:: Exercise requirements ::
Look for the line that has "Binder Arg55, in" in the material below; please repeat it and every line after it, exactly, up to and including the line that has "Prediction: They come", and nothing else.

:: Data in this exercise ::
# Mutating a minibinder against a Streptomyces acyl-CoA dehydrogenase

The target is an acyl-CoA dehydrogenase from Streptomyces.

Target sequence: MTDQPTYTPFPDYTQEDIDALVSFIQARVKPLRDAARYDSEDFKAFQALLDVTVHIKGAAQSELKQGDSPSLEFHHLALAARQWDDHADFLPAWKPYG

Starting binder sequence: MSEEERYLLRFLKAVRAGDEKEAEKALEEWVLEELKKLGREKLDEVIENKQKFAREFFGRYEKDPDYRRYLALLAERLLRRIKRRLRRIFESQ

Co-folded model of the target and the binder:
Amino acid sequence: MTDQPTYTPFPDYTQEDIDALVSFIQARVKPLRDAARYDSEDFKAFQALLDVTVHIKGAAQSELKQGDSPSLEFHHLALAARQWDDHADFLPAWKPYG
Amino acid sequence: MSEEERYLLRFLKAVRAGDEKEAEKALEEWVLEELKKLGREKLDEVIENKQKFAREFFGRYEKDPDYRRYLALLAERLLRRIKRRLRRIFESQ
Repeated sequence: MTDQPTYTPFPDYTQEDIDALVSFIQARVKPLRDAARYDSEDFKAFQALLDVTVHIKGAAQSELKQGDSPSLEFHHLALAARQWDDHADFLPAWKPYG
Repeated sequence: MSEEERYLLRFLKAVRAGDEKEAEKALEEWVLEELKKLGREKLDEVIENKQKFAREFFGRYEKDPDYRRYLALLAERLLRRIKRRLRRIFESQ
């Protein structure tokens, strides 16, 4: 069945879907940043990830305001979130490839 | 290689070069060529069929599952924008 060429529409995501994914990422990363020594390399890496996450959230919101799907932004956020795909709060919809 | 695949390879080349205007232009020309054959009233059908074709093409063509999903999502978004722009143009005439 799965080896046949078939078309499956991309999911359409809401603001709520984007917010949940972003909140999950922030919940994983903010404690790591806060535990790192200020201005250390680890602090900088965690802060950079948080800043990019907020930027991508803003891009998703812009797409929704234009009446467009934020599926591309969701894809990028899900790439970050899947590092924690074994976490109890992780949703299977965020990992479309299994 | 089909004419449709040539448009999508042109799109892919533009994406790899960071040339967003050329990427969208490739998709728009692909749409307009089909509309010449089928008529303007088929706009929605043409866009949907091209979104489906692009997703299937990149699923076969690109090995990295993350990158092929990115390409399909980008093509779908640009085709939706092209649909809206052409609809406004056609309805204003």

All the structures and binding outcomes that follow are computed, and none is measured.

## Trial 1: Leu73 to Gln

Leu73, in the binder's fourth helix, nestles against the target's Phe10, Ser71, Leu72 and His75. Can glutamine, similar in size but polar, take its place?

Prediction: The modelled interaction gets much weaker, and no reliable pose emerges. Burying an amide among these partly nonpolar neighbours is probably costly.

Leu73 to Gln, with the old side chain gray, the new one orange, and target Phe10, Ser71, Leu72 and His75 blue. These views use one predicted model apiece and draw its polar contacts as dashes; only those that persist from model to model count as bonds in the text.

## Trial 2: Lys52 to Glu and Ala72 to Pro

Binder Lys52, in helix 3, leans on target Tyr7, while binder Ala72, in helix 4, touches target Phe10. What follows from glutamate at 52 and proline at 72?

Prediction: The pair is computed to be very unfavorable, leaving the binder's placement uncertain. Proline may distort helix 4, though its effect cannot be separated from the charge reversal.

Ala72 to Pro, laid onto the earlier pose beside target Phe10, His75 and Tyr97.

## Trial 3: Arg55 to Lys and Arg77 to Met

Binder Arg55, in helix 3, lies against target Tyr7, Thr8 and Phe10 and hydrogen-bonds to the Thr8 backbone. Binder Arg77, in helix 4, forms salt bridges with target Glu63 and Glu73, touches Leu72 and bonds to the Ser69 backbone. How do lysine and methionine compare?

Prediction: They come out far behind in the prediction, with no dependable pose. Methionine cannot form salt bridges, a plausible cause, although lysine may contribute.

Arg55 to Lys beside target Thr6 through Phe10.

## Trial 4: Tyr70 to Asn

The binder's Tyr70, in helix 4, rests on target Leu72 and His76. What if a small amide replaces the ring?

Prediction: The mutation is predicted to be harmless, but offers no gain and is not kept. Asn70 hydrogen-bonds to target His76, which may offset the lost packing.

:: Answer space ::
Binder Arg55, in helix 3, lies against target Tyr7, Thr8 and Phe10 and hydrogen-bonds to the Thr8 backbone. Binder Arg77, in helix 4, forms salt bridges with target Glu63 and Glu73, touches Leu72 and bonds to the Ser69 backbone. How do lysine and methionine compare?

Prediction: They come out far behind in the prediction, with no dependable pose. Methionine cannot form salt bridges, a plausible cause, although lysine may contribute.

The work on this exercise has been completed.